The danger of a ‘nuclear detonation in space’ is at the most severe and ‘non-reversible’ end of the spectrum. 

Asked about the nuclear danger at a press conference, Kitay told reporters that it was a ‘threat going back to the Cold War’.  

‘The challenge of a nuclear detonation is it creates an electromagnetic pulse and a signal that could then take out indiscriminately many satellites in space and essentially fry the electronics,’ he said.  

‘So that is a very serious threat and we ensure that we’re prepared for it.’

Scientists have previously explained that ‘in the vacuum of space, the lack of air means the principal destructive effects come not from the blast, but instead from the particles and radiation pouring out of the bomb’. 

‘We do have capabilities which detect those sorts of events, in fact we have those sorts of detection systems on satellites in space today,’ Kitay said.

‘That goes on a continuum of a range of threats that we have to be prepared for potential adversaries to employ.

Pressed on whether satellites could withstand an electromagnetic pulse, he said: ‘We do have systems that are assured to various threats to include the necessary hardening against threats such as this. 

‘If you look at our overall space constellations, we have a variety of systems that range from nuclear command and control [to] missile warning capabilities. 

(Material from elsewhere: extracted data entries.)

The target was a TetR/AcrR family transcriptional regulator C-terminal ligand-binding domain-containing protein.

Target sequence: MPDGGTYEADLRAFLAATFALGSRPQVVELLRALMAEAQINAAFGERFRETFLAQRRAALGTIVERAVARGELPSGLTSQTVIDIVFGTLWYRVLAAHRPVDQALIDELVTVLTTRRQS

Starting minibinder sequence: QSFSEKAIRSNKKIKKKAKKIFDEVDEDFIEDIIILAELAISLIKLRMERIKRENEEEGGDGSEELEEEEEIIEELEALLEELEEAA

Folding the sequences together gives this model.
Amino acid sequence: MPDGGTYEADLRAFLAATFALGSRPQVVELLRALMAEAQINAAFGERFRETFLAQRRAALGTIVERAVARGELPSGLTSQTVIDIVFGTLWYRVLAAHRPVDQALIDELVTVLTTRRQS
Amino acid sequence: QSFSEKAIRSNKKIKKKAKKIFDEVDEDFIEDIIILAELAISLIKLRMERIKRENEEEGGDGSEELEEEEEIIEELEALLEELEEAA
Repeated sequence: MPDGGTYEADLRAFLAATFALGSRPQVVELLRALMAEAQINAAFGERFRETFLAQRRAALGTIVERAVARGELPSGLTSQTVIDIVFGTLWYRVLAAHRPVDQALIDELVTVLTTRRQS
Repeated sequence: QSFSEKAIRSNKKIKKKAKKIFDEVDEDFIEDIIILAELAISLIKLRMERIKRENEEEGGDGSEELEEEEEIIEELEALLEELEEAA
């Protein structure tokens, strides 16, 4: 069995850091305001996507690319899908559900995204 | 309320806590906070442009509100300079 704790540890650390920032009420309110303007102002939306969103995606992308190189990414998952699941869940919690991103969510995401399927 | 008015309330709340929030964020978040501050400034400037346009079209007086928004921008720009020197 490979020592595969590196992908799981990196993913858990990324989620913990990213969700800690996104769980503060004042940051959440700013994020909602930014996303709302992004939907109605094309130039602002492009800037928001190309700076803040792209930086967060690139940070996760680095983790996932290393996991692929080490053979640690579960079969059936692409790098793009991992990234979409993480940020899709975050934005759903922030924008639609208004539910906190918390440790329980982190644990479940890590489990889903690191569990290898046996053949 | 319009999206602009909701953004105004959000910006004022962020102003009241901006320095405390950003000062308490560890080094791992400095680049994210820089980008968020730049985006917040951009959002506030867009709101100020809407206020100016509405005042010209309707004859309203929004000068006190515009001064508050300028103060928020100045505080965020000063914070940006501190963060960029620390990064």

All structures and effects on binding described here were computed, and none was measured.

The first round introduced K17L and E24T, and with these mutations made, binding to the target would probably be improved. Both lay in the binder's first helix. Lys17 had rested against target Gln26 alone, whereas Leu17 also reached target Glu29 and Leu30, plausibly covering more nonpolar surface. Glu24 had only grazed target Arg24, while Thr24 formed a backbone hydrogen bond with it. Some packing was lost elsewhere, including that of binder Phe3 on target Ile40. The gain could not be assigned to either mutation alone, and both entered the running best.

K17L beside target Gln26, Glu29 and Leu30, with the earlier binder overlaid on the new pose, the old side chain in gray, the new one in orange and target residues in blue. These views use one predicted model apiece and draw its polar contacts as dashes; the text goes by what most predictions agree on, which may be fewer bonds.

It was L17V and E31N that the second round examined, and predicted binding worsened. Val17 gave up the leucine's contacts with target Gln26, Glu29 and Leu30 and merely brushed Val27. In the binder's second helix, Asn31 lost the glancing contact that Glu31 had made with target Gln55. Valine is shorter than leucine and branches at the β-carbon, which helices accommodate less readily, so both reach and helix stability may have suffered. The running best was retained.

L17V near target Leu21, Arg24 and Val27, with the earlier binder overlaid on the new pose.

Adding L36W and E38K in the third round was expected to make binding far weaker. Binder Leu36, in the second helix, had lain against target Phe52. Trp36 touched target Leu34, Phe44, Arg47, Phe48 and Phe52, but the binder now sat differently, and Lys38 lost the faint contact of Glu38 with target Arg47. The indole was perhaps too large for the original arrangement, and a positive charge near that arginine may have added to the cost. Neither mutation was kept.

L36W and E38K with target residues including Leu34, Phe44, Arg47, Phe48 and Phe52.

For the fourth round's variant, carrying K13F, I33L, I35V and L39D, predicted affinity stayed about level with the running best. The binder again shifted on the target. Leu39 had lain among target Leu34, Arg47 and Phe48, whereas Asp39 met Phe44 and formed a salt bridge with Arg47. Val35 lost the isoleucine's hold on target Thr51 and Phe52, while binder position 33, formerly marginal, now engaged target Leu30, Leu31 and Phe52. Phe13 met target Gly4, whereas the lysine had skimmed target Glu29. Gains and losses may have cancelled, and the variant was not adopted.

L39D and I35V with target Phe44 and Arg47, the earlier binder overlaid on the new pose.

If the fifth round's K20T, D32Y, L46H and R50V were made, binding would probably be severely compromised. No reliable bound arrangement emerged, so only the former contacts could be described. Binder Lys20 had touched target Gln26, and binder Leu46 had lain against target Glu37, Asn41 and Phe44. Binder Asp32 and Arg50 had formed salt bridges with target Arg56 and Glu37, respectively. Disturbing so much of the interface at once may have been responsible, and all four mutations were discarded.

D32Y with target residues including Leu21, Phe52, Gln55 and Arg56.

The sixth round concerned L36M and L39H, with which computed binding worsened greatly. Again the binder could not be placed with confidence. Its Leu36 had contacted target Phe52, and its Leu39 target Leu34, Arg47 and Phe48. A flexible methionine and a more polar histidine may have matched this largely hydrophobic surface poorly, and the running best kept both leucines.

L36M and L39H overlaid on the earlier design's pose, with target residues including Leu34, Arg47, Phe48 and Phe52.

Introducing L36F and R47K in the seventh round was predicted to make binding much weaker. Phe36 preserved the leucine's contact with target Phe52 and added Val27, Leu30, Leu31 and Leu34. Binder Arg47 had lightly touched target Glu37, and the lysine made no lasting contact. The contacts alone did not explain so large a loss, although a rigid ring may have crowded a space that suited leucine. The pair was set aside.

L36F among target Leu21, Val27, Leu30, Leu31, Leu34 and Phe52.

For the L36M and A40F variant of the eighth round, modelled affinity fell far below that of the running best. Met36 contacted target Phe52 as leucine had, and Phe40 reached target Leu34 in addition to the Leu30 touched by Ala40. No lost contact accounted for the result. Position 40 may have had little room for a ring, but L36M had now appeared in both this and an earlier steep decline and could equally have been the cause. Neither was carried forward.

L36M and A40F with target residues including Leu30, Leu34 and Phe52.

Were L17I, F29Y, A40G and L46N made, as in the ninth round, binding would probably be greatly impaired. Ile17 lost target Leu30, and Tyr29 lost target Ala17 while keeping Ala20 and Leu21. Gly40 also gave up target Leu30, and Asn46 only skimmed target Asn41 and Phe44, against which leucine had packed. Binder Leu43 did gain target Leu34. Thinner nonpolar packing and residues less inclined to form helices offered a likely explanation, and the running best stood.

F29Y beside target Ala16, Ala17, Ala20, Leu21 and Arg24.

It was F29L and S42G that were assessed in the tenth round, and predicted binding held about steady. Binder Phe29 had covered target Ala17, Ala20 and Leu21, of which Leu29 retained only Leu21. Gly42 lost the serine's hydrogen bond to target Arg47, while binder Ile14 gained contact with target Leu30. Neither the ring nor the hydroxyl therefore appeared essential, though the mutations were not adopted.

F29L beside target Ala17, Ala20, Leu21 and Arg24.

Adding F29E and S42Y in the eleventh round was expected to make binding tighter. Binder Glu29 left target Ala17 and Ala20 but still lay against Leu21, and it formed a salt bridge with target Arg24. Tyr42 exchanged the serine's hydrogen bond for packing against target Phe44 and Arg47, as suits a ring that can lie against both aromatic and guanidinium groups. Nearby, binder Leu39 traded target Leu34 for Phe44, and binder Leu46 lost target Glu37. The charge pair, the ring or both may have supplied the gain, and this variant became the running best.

‘That is a threat that we have to potentially be prepared for, is a nuclear detonation in space.’  

This 'continuum' of space-age threats included in the Pentagon's new space strategy includes the prospect of a 'nuclear detonation in space'

This ‘continuum’ of space-age threats included in the Pentagon’s new space strategy includes the prospect of a ‘nuclear detonation in space’ 

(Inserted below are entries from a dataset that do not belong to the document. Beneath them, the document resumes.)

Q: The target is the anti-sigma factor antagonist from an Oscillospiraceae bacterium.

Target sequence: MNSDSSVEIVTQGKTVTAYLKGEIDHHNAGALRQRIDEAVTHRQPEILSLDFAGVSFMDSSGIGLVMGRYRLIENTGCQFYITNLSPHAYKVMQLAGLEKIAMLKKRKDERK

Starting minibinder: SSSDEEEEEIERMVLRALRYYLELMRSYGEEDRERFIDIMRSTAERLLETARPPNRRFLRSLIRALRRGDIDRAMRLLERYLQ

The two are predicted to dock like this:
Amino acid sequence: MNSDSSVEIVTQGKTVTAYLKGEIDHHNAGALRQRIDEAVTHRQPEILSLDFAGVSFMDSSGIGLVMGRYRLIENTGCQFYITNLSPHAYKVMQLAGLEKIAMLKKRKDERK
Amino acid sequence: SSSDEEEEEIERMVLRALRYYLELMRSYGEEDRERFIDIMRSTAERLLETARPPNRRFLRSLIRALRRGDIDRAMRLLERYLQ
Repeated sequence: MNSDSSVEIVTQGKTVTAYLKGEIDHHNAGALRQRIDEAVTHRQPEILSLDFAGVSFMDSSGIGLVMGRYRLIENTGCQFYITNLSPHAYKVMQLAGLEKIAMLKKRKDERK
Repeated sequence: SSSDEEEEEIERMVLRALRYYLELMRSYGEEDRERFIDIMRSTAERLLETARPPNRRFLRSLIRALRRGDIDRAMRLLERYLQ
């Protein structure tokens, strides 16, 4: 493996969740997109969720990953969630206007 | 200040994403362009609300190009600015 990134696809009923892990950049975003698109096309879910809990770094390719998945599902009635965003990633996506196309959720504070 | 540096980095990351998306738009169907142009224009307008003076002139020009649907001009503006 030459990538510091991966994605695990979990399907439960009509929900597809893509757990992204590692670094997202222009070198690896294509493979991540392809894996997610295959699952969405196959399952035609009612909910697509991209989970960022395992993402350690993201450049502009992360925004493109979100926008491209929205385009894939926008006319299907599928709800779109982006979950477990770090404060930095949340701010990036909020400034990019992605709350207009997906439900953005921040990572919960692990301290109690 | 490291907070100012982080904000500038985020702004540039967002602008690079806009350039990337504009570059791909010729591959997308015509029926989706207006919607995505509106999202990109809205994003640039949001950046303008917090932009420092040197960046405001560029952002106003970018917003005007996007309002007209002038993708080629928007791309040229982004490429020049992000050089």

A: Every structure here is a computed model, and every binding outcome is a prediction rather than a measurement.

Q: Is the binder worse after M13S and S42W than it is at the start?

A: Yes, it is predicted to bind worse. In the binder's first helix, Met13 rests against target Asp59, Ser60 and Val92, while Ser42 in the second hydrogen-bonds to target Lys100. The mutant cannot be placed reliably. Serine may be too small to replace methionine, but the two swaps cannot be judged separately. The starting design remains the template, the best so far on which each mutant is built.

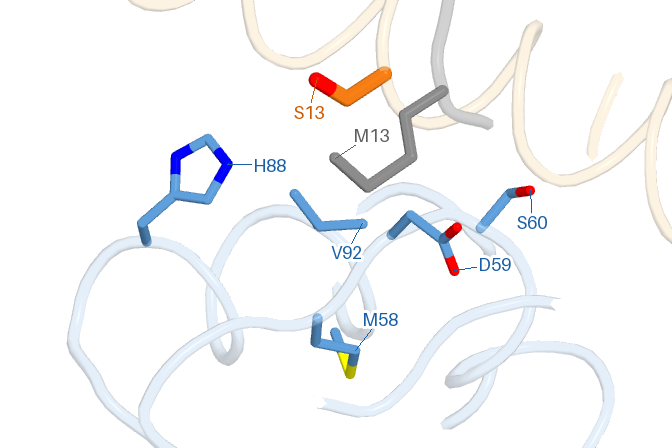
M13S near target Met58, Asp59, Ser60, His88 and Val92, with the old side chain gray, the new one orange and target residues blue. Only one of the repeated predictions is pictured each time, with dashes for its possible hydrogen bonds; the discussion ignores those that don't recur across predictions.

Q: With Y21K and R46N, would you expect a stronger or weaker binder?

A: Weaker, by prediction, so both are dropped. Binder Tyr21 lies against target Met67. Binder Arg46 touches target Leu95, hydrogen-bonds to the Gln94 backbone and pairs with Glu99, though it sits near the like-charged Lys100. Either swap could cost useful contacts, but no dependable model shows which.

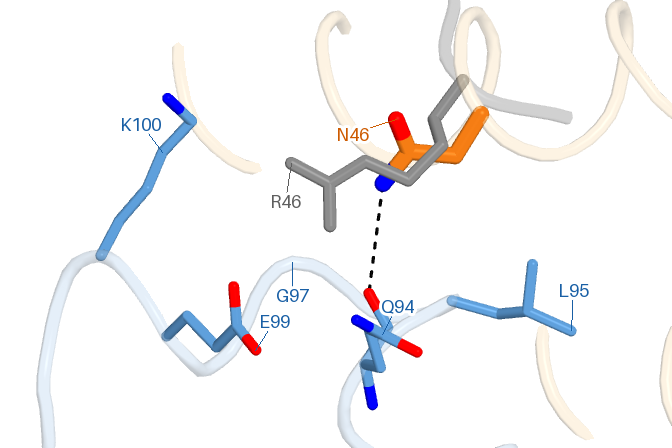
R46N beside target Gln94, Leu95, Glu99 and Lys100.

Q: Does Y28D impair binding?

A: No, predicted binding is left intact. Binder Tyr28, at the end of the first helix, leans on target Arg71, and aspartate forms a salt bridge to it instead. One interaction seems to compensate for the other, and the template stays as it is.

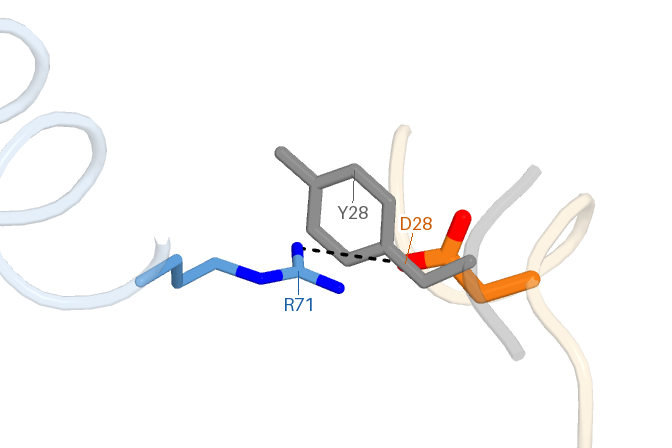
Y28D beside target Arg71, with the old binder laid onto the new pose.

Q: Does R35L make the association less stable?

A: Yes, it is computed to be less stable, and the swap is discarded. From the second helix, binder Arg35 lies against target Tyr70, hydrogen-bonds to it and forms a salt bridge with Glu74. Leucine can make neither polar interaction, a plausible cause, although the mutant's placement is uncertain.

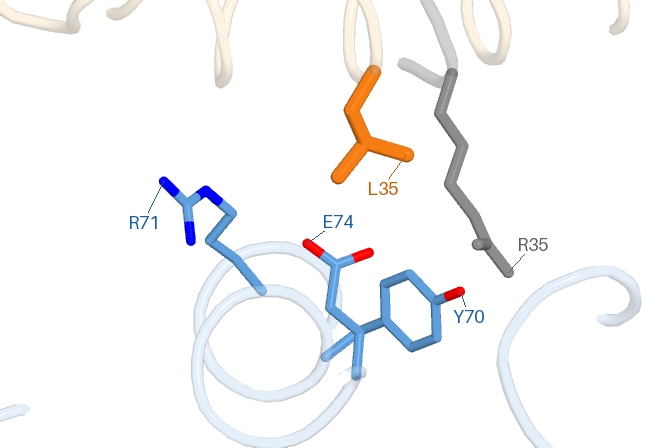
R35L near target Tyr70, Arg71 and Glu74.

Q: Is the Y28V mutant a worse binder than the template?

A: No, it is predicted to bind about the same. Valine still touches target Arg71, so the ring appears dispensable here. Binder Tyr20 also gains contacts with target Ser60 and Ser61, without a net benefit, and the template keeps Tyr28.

Kitay said that the US would regard ‘aggression against the United States’ as including attacks ‘against our space systems and those of our allies’. 

In view of the growing threats, ‘we are left with no choice but to ensure we are prepared with the necessary means to protect and defend ourselves,’ he said.  

While refusing to discuss specific defense technologies, he said: ‘The United States is addressing its security needs consistent with its obligations under the Outer Space Treaty and other relevant international and national law.’  

The strategy document was the first since President Donald Trump announced the creation of the new Space Force military arm in December.

‘China and Russia present the greatest strategic threat due to their development, testing and deployment of counterspace capabilities,’ it said.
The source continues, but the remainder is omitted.